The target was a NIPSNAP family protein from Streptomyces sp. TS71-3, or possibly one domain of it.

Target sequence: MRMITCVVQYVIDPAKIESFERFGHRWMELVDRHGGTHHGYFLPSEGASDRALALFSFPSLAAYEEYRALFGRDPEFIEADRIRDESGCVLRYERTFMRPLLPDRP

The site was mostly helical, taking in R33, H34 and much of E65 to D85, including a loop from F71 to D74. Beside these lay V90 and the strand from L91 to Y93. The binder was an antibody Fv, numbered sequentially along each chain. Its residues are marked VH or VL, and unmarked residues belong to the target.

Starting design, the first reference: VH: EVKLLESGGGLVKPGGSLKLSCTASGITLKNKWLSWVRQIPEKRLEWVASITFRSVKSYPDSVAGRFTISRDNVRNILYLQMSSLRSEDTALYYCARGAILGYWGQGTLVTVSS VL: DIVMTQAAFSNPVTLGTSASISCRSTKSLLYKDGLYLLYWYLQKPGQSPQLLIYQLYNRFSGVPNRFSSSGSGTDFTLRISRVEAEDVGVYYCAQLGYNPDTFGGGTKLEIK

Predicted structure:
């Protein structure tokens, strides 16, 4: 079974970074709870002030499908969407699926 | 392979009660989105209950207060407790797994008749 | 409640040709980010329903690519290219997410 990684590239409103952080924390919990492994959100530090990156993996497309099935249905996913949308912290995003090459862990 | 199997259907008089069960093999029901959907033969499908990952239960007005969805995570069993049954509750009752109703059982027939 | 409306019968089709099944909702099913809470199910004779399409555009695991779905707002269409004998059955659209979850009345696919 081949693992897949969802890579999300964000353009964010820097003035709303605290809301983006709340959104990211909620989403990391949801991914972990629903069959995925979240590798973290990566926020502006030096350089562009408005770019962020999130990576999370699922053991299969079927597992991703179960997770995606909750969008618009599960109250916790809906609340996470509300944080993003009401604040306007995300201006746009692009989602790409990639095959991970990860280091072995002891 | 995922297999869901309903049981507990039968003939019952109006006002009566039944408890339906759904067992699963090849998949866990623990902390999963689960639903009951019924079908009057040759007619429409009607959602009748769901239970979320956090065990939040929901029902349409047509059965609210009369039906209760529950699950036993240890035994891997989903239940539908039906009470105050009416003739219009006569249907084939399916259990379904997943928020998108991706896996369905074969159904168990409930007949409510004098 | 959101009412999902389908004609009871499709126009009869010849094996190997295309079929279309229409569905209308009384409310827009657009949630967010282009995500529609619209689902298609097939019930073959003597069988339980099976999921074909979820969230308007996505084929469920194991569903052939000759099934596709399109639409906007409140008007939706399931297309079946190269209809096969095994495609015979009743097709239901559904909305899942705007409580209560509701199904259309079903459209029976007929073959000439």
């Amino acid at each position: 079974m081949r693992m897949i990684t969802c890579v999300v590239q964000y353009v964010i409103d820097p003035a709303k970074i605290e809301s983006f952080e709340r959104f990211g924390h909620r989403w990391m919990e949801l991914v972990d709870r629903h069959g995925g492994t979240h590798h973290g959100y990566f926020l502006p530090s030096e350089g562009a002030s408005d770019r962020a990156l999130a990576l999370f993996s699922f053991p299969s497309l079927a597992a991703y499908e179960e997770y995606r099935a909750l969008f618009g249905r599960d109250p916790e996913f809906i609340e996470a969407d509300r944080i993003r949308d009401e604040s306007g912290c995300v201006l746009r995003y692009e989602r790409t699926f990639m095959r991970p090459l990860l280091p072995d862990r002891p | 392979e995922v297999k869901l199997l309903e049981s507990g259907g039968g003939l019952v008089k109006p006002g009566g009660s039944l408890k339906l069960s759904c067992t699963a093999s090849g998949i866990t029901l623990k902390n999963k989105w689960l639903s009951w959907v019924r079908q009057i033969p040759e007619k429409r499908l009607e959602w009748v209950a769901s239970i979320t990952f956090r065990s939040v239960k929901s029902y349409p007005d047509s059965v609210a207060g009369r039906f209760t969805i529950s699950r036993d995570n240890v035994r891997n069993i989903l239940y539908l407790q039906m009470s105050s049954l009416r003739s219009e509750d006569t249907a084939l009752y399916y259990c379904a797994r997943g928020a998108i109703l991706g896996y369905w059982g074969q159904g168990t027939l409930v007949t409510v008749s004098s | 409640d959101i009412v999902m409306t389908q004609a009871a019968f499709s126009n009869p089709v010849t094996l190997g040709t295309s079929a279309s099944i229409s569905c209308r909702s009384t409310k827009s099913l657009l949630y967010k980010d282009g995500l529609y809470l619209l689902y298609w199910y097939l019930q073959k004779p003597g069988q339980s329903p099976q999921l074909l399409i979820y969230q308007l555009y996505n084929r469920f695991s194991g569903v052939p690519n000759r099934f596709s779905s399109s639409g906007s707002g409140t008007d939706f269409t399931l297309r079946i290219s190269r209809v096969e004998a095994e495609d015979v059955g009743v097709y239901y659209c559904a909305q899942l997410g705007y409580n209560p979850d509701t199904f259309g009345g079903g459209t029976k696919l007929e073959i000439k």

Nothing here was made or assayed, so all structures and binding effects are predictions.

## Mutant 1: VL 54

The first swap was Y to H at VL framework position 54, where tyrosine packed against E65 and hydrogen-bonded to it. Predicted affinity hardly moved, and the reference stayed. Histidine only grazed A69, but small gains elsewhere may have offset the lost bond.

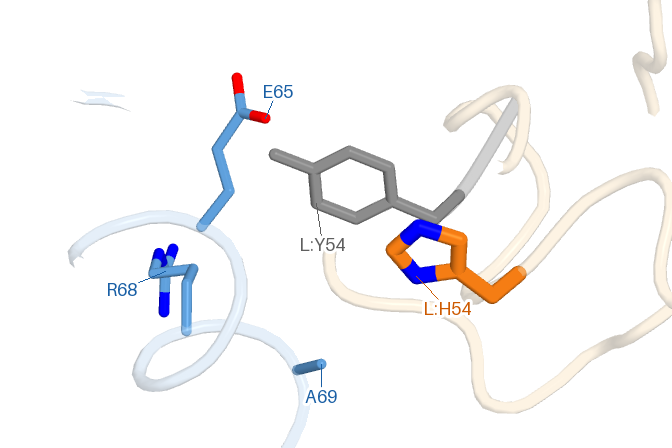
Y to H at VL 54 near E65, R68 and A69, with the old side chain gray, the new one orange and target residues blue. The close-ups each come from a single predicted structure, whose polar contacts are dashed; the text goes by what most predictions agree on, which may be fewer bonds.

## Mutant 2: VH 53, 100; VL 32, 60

(PROBLEM REQUIREMENTS) Some lines above hold the word "predictions". Copy all of them.

(FINISHED EXERCISE)
Nothing here was made or assayed, so all structures and binding effects are predictions.
Y to H at VL 54 near E65, R68 and A69, with the old side chain gray, the new one orange and target residues blue. The close-ups each come from a single predicted structure, whose polar contacts are dashed; the text goes by what most predictions agree on, which may be fewer bonds.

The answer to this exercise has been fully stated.